Remember the baby who couldn’t crawl because his mom had been on bed-rest during her pregnancy? He went through the same Sensory Learning Program that Caleb is going through. He was put on the table with the syntonic light for 30 minutes, twice a day for 12 days. By the end of the two weeks the baby was crawling all over the place with a vengeance, and I am told is now doing quite well. All the little guy needed was some controlled input for his brain to figure out how to coordinate his vestibular system. The syntonic (visual) component, as poorly understood as it is, played a critical role in this. Anyone who gets motion sickness from playing video games knows how interwoven your vision and balance really are.

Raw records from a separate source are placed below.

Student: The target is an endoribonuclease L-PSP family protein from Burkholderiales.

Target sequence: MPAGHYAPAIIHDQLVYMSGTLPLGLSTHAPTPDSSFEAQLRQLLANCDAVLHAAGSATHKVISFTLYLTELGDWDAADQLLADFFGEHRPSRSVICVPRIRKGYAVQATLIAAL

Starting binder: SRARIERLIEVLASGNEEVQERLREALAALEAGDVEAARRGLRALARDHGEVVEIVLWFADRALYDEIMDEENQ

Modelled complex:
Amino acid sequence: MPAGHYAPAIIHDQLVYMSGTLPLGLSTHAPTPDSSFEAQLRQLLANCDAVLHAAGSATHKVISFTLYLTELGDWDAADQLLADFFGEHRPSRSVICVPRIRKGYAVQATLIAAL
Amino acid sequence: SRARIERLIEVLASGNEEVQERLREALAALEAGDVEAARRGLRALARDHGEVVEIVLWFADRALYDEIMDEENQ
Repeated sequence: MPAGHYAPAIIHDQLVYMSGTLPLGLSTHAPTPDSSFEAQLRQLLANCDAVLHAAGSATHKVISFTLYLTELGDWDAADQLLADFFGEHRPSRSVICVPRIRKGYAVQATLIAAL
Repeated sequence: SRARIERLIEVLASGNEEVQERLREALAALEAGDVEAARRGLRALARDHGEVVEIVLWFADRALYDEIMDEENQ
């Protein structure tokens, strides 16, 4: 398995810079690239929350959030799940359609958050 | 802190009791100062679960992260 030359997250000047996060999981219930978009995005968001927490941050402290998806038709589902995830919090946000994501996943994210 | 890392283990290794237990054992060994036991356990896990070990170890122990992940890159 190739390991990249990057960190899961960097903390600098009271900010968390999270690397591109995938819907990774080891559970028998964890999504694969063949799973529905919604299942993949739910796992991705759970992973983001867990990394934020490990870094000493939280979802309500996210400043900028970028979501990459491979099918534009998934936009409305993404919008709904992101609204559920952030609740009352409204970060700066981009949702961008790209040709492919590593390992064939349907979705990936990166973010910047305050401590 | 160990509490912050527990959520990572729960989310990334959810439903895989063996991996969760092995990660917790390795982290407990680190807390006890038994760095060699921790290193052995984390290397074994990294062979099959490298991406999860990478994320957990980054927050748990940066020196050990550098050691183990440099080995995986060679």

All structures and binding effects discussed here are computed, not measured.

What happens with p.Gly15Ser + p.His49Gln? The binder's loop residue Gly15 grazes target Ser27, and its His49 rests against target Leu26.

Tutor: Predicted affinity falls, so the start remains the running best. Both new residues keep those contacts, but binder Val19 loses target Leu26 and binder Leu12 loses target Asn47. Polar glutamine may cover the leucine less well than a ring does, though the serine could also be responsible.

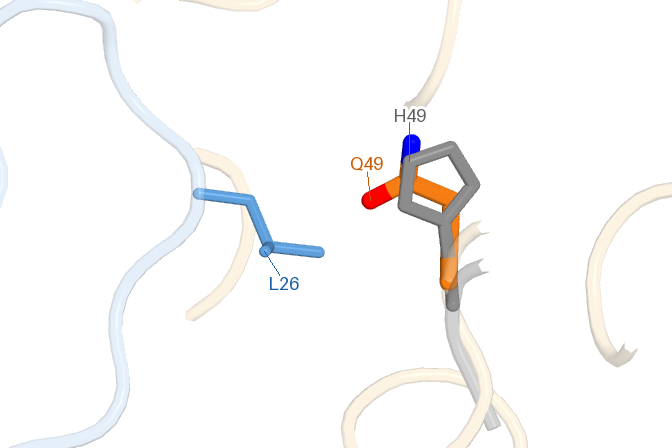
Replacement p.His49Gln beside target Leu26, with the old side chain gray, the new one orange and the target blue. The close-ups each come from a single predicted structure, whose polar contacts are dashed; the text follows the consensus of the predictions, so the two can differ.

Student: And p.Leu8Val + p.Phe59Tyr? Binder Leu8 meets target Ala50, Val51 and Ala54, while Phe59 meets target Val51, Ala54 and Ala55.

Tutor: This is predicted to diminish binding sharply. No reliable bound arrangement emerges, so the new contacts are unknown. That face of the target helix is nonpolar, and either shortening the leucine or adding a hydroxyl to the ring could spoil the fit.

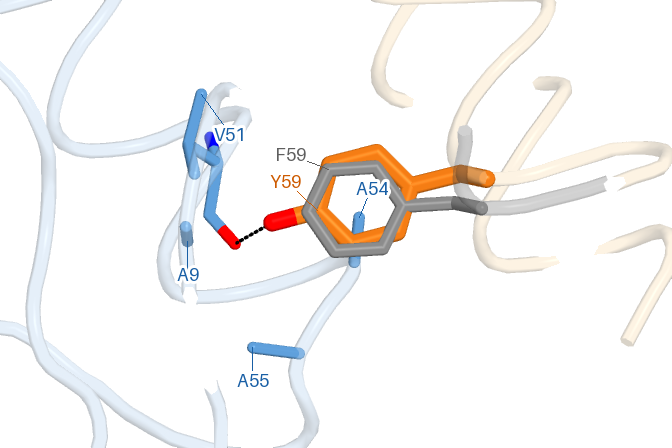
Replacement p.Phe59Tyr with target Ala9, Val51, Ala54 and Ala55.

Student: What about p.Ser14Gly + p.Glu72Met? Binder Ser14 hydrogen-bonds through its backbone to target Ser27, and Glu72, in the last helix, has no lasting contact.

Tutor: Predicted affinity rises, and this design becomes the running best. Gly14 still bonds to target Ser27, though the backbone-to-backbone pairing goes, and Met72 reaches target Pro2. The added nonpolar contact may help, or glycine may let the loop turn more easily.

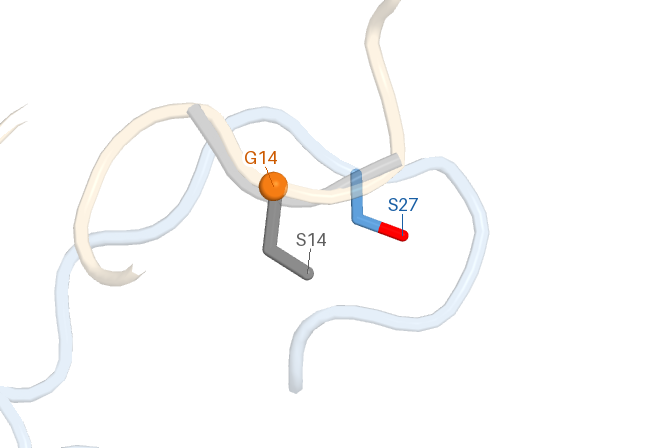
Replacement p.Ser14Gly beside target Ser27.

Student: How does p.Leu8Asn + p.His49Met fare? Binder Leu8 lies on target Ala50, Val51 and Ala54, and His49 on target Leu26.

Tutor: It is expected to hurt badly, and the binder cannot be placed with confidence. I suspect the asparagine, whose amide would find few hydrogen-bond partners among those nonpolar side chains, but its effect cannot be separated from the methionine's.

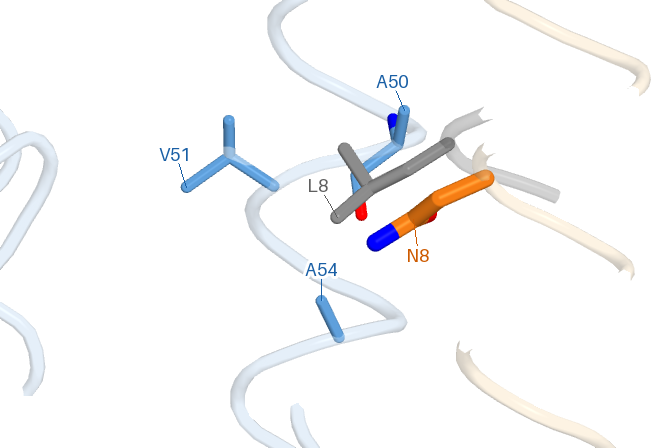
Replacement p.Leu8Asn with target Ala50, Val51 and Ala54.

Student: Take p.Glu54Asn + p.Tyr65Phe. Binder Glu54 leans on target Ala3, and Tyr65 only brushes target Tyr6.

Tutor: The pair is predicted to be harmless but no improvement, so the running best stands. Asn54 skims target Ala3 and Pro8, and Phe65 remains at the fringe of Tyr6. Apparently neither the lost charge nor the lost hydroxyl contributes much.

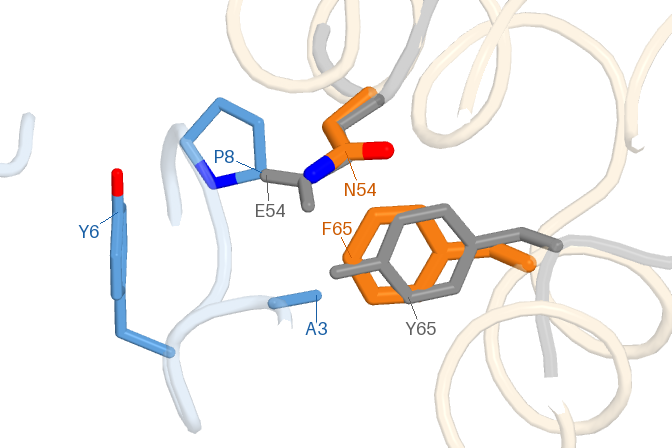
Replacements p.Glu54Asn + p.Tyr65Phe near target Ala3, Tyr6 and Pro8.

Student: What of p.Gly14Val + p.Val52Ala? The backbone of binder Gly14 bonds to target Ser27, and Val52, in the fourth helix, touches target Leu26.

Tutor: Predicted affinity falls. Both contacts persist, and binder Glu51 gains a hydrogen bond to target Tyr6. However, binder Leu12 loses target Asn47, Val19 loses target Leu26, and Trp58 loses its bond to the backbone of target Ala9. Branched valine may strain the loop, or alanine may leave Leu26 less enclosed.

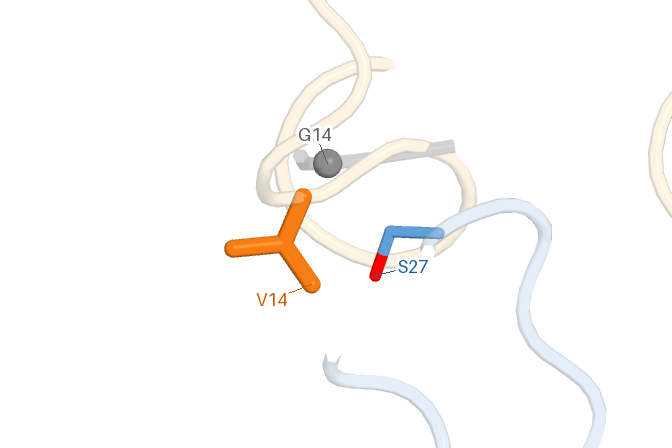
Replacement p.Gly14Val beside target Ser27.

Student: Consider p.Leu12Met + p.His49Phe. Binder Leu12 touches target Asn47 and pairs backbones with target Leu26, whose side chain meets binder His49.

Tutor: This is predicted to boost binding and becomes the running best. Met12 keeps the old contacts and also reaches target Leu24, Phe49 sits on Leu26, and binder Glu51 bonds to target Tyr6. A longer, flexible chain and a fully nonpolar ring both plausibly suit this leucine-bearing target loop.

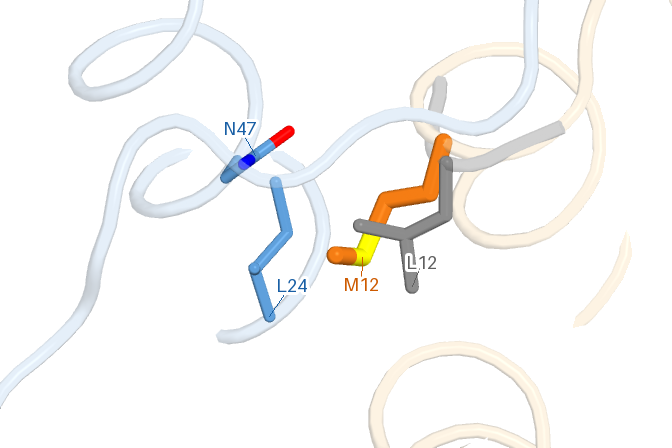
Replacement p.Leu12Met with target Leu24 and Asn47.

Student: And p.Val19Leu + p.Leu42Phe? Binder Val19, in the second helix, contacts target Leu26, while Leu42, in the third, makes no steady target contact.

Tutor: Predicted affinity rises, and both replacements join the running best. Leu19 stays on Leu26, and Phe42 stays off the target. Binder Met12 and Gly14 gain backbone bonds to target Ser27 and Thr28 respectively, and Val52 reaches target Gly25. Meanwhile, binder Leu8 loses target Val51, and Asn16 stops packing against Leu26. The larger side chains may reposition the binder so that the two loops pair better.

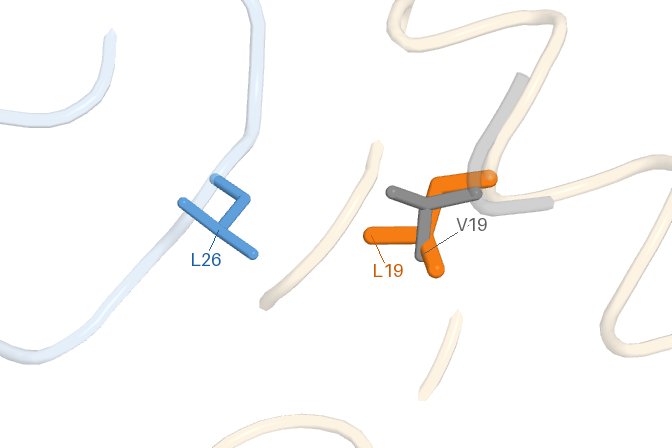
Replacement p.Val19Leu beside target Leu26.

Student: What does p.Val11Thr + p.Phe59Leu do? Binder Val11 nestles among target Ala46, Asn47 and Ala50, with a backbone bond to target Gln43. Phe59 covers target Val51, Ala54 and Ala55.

Our hopes for Caleb is that his time on the table (with the audio and visual stimuli) will help his brain get the kinks in his vestibular system ironed out. The anecdotal reports from the Center indicate that the 12 days is enough for his brain to get started on the right path, and that improvements will continue after the treatment in the weeks and months that follow.
Marking Time
Caleb is now over half-way through the program at the Center, going once in the morning and then again in the afternoon. We make careful observations of his behavior, taking notes and watching how he relates to the world around him. It is too early to tell what kind of effect the treatment is having, but our hopes are high.